Horizons Youth Program for LGBTQ youth (ages 13–24) is a safe, supportive, and confidential space hosting social programs, addressing prevention issues related to HIV/AIDS, STDs, and substance abuse, and promoting leadership, vocational/career development, recreation, and healthy self-esteem.
Addressing all facets of mental health, including but not limited to personal growth, anxiety, loss, and sexual orientation, the Mental Health Services offers individual, couples, family and group counseling with LGBT mental health experts in addition to professional development workshops and training through the Sexual Orientation and Gender Institute (SOGI) at the Center on Halsted. The Service and Advocacy for GLBT Elders (SAGE) Program is also administered through Mental Health Services.
The LGBTQ Violence Resource Line, at 773-871-CARE (2273), serves survivors, witnesses, and friends of those who have experienced discrimination, or sexual, domestic, hate or police violence. Calls are taken off the resource line from 9 am to 5 pm Monday through Friday, and callers can expect a response within one business day.
Community and Cultural Programming includes a variety of dance, music, theatre and other programming intertwined with alternative activities such yoga and pilates. A list of LGBT-focused and –affirming venues is also maintained and is available on request.
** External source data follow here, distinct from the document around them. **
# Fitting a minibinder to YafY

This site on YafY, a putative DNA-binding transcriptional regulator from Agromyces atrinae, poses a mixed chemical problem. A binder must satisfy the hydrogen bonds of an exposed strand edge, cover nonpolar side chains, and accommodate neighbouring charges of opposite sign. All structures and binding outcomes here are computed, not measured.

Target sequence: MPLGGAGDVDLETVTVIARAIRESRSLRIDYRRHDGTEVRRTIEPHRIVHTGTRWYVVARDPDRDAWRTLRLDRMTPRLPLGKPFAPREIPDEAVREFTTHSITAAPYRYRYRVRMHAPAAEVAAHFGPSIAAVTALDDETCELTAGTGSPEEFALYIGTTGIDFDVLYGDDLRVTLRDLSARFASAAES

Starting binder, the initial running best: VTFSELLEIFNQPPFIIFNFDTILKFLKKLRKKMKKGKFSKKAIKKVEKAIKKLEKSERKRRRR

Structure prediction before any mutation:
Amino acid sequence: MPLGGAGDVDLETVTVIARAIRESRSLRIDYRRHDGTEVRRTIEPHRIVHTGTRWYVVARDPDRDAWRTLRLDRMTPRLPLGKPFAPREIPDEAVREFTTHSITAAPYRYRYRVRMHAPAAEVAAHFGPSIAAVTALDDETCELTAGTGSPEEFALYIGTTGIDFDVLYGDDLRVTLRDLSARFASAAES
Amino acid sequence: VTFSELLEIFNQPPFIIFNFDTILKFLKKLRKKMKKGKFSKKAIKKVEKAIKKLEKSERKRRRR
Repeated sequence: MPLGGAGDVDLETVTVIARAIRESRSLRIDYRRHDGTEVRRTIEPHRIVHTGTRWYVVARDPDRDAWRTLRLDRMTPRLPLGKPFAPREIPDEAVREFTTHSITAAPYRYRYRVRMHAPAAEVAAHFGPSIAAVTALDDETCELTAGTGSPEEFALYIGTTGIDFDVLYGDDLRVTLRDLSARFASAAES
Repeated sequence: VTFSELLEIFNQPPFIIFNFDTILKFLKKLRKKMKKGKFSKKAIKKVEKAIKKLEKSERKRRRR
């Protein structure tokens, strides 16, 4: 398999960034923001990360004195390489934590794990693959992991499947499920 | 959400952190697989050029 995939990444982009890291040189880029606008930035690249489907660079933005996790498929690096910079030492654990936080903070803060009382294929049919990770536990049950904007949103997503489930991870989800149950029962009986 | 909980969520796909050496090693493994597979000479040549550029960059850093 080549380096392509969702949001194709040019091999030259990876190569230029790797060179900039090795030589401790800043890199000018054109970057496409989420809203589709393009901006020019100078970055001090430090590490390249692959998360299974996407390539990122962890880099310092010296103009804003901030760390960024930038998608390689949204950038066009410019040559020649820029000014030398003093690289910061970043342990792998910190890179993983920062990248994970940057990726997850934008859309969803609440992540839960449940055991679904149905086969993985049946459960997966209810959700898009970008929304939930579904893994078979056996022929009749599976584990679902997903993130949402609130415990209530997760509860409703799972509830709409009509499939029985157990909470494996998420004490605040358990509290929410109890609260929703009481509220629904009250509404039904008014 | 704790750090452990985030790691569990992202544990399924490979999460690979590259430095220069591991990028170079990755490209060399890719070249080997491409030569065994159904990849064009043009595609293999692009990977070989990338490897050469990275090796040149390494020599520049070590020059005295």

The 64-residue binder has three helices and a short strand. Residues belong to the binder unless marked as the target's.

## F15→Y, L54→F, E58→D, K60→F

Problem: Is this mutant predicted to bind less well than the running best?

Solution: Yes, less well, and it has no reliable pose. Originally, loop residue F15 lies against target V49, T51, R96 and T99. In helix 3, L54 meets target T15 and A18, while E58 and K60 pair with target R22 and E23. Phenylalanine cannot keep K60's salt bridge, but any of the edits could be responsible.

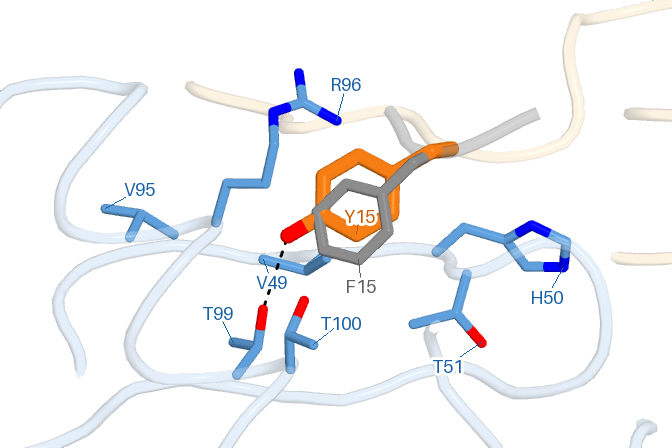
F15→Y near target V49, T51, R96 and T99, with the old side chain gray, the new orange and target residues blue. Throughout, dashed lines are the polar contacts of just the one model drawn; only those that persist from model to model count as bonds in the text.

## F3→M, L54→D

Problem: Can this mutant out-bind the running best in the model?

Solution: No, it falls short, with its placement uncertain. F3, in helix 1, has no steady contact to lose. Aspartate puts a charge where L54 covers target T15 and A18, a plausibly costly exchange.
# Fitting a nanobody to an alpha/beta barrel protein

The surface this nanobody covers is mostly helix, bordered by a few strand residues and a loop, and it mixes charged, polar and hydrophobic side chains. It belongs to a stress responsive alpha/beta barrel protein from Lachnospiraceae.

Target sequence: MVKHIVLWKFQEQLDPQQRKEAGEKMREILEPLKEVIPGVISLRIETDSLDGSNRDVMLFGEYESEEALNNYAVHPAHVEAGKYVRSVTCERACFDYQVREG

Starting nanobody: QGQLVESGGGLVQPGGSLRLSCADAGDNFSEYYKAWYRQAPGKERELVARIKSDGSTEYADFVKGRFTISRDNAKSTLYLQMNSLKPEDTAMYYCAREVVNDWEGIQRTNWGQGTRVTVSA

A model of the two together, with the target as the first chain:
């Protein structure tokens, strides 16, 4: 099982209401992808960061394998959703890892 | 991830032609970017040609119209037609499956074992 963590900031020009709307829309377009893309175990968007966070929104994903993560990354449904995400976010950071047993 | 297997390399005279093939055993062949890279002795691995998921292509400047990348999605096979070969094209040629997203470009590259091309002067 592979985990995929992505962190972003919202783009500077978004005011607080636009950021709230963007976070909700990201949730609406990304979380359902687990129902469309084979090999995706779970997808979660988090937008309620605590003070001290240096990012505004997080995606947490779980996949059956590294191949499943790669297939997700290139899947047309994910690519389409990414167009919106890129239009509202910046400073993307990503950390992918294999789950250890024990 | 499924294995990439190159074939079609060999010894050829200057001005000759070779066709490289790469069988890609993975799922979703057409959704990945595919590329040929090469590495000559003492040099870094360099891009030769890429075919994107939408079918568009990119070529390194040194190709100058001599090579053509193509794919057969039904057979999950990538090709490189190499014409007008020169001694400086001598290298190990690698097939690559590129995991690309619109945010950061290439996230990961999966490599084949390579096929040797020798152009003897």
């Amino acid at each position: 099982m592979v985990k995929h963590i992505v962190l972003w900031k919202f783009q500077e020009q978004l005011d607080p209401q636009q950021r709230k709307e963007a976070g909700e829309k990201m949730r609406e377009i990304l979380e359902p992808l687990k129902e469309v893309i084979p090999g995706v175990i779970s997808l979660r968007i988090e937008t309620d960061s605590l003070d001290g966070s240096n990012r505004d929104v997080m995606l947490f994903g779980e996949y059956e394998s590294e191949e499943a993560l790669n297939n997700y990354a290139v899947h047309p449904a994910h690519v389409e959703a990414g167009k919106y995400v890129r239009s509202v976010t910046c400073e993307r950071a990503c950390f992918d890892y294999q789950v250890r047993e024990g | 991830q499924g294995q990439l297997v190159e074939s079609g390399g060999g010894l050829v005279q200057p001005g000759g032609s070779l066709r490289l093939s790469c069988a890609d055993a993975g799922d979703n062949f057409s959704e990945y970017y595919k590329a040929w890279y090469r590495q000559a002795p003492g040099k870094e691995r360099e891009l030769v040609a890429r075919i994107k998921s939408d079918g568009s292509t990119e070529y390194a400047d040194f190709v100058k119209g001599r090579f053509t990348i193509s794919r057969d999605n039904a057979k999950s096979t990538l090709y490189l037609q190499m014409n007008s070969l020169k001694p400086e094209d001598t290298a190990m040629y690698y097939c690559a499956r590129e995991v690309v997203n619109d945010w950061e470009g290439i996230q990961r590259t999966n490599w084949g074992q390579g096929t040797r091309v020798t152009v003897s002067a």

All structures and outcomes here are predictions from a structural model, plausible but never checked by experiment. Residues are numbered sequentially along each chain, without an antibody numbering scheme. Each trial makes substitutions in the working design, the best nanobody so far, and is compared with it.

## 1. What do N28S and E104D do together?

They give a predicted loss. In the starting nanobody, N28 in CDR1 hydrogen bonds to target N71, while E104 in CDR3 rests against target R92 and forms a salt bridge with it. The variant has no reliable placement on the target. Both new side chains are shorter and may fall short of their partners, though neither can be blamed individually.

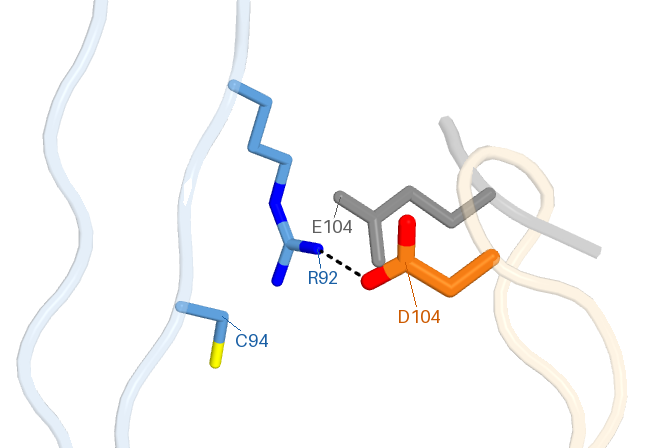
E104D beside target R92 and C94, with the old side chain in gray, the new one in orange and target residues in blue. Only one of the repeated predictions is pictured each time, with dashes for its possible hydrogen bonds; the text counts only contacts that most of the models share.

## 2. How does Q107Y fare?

LGBT Information Line is available most days of the year to handle issues such as HIV/AIDS, coming out, diversity and much more, in addition to community referrals and professional, spiritual, medical, educational and social resources. An Information Line counselor can be reached at 773.929.HELP (4357)
Legal Program offers free access to legal information and referrals via legal hotline at 773.929.4357
Illinois State HIV/AIDS & STD Hotline provides confidential information about HIV/AIDS and STDs, in addition to testing and counseling site referral across Illinois, from 8:00am to 10:00pm, seven days a week at 1.800.AID.AIDS (1.800.243.2437). An online database of information, testing sites, and counseling services is also maintained at www.centeronhalsted.org.
"Preventing HIV: Ethics, Activism, and Promising New Strategies" a free, day-long lecture series hosted by the Center on Halsted and the AIDS Foundation of Chicago on June 27, 2007. The event is organized into three parts: a morning talk - "The Brave New World of HIV Prevention: Human Rights, Human Risks" by amfAR's acting director for public policy Dr. Monica Ruiz, a mid-day lecture - "Public Health: Is it Good Medicine for Women Impacted by HIV?" by world-renowned activist Louise Binder of the Canadian Treatment Action Council and Voices of Positive Women, and an evening session with Susan Kingston, a methamphetamine expert from Seattle, titled "Crystal Meth Uncensored: What the DEA and the Gay Media Won't Tell You." Breakfast and lunch will be provided for all registered participants.